Personal information
- Born: January 13, 1991 (age 35) Juye County, China
- Height: 173 cm (5 ft 8 in)

Chinese name
- Traditional Chinese: 楊文璐
- Simplified Chinese: 杨文璐

Standard Mandarin
- Hanyu Pinyin: Yáng Wénlù
- IPA: [jǎŋ wə̌n.lû]

Boxing career

Medal record
Women's amateur boxing
Representing China
Olympic Games
| Silver medal – second place | 2024 Paris | Welterweight |
World Championships
| Bronze medal – third place | 2023 New Delhi | Lightweight |
Asian Games
| Gold medal – first place | 2022 Hangzhou | Lightweight |

= Yang Wenlu =

Chinese boxer (born 1991)

Yang Wenlu (杨文璐; born 13 January 1991) is a Chinese boxer. She won gold at the 2016 World Championships and the 2022 Asian Games.

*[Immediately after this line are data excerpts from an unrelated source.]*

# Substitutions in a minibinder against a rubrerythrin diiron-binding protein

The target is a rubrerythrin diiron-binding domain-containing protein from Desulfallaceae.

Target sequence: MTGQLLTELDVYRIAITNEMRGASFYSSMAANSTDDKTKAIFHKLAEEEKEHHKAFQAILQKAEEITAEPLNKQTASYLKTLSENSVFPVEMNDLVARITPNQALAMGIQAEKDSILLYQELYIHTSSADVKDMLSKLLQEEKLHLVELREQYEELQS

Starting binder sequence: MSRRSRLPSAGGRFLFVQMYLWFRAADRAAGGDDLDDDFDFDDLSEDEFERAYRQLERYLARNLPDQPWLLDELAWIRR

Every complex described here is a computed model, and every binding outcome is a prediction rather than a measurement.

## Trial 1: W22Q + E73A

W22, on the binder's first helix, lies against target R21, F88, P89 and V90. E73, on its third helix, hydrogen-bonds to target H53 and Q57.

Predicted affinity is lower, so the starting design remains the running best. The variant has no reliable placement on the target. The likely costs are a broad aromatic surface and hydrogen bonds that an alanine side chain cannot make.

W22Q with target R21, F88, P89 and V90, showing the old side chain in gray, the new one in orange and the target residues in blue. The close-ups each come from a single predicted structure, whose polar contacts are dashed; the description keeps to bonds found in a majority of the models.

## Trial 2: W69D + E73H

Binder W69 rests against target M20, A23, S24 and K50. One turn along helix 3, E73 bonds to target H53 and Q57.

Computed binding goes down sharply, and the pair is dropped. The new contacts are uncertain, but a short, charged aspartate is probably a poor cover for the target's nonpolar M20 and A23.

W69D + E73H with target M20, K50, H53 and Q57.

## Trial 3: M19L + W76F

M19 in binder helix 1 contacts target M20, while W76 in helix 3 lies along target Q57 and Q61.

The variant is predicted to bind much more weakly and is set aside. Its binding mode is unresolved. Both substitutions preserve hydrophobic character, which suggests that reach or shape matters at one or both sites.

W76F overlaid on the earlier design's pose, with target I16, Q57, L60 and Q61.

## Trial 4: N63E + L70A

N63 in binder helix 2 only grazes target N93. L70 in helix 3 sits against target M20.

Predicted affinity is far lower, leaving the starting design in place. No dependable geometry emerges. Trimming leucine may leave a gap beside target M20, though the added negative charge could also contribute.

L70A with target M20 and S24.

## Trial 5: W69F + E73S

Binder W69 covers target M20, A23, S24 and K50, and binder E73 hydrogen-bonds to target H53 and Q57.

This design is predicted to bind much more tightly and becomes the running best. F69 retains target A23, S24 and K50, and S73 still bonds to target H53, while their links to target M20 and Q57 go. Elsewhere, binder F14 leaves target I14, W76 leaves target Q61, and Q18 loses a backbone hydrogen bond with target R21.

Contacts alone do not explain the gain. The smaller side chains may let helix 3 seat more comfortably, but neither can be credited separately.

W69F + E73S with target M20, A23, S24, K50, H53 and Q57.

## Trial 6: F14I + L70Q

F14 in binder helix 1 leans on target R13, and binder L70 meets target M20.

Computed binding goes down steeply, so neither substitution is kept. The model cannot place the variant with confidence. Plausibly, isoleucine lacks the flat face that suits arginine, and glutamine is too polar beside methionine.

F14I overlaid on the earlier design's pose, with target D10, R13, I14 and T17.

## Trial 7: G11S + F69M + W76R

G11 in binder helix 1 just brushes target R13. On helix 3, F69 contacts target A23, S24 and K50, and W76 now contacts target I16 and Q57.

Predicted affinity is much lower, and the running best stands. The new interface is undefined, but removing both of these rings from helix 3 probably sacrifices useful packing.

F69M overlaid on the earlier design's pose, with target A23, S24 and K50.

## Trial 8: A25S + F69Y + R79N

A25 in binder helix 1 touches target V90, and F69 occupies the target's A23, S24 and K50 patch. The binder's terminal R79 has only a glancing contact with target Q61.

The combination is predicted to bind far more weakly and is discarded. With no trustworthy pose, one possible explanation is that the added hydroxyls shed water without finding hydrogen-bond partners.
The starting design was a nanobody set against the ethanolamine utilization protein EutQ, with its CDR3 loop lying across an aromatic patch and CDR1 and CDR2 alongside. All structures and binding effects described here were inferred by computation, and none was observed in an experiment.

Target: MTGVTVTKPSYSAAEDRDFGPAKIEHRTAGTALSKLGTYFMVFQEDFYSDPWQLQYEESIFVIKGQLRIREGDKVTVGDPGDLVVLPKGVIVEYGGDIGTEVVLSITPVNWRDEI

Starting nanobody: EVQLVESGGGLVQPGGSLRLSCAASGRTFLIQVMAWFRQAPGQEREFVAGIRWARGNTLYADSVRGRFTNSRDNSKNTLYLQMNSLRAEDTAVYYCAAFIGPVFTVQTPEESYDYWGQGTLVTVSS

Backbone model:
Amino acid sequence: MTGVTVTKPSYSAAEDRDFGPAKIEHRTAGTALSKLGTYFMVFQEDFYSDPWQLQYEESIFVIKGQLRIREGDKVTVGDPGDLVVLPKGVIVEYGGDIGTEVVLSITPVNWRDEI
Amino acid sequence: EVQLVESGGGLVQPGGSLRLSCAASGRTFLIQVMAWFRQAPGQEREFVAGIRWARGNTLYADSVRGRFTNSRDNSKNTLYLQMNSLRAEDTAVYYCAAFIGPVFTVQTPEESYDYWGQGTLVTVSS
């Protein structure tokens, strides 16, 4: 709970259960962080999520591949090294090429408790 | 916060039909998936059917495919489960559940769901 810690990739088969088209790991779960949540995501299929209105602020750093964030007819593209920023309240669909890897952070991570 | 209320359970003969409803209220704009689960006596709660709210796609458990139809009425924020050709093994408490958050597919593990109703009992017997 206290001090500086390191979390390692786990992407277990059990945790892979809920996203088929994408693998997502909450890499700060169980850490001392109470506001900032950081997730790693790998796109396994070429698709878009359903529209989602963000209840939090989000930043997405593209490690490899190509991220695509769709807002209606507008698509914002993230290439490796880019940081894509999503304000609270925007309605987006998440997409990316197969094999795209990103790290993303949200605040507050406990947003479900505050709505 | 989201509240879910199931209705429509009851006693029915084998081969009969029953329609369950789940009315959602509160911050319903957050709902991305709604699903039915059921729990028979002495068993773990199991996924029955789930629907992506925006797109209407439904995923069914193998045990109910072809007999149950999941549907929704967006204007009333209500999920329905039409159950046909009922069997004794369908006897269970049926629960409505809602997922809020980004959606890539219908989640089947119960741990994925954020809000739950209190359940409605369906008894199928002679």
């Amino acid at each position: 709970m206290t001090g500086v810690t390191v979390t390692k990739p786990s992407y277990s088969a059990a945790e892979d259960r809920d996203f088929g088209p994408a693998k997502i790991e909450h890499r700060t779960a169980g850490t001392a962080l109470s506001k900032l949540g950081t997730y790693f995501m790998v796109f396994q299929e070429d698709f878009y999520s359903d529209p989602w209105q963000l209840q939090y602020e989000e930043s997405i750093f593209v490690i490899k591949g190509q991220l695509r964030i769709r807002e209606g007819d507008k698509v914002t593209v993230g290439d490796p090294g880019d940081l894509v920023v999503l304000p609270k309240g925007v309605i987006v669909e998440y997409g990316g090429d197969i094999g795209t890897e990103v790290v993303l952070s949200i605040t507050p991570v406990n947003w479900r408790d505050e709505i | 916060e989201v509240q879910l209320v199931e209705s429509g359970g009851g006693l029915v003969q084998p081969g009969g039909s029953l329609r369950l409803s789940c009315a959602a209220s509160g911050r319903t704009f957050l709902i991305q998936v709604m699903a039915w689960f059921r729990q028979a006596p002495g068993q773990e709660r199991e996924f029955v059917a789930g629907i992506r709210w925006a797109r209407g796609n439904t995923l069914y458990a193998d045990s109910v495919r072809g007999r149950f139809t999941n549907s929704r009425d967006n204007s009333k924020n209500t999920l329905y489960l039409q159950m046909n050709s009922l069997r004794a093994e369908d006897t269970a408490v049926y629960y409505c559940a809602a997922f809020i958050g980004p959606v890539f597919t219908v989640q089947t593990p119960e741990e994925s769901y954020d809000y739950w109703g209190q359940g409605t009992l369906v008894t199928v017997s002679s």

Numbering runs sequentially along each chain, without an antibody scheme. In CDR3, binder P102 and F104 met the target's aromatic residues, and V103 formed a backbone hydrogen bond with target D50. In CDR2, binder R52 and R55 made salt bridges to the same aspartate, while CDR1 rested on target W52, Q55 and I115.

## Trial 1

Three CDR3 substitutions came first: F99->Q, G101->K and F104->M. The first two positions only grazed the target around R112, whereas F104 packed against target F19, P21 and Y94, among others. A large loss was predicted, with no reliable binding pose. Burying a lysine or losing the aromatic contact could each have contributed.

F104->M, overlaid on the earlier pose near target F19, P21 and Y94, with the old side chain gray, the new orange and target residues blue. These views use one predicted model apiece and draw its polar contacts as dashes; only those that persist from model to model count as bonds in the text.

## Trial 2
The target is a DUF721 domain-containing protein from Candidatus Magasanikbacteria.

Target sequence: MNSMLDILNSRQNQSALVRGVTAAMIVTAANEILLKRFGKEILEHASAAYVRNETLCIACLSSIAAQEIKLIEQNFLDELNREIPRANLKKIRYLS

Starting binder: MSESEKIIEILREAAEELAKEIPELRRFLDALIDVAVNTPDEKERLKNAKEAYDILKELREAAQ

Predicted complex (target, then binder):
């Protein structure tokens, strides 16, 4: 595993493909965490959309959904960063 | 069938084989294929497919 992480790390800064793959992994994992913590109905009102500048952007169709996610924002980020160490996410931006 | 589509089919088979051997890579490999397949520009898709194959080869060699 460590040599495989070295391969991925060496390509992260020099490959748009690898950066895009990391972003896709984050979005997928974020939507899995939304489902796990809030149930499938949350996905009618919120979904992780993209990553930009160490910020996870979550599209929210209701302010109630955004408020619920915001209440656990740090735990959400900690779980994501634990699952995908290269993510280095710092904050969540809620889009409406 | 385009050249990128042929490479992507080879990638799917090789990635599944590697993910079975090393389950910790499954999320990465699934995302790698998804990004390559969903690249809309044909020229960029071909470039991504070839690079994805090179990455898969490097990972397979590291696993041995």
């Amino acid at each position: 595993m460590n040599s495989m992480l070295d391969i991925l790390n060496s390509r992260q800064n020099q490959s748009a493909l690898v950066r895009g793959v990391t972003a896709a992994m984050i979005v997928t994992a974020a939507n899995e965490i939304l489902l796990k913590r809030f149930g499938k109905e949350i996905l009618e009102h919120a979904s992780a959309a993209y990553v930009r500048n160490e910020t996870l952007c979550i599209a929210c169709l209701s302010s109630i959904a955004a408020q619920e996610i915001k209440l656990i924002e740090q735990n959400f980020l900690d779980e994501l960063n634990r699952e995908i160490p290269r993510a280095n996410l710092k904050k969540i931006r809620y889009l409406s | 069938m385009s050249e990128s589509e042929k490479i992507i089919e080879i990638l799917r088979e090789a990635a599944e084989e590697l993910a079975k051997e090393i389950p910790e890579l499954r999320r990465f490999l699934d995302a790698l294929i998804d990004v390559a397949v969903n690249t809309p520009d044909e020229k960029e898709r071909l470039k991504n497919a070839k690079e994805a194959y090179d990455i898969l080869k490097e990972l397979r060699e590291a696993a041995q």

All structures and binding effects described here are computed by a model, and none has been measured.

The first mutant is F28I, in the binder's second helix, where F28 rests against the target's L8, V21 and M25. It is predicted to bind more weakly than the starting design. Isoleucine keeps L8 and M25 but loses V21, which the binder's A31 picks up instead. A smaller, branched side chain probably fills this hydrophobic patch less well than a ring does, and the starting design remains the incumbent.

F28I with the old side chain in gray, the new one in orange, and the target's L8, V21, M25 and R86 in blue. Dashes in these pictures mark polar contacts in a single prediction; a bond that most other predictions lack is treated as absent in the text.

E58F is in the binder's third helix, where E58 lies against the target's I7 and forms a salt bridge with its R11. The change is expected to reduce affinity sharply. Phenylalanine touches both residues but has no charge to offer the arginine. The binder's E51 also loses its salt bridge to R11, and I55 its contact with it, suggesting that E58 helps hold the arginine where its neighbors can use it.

== Early life and education ==
Yang was born 13 January 1991. She attended the Ocean University of China, then in 2019, pursued a master's degree from the Shanghai University of Sport.

== Career ==
Yang began her career in 2015 competing in the 64 kg category. Her first year, she won gold at the Asian Amateur Boxing Championships in Ulanqab and came in third at the Strandja Memorial in Sofia. The following year, she placed first at the Strandja Memorial and the World Championships in Astana, Kazakhstan.

In 2017, Yang switched to the Lightweight category and came in fifth at the Asian Championships in Ho Chi Minh City. The following year, she came in fifth at both the 2018 Asian Games in Jakarta and the Asian Championships in Bangkok, though she took first at the 2019 Asian Championships.

Yang did not participate in major competitions again until 2023. That year, she came in third at the World Championships in New Delhi, second at the Standja Memorial, and first at the Asian Games in Hangzhou.

==Honors==
The General Administration of Sport of China named Yang an Elite Athlete of National Class in 2011, then an Elite Athlete of International Class in 2016.

In 2022, the Sichuan Province Women's Federation named her a March 8th Red Flag Bearer.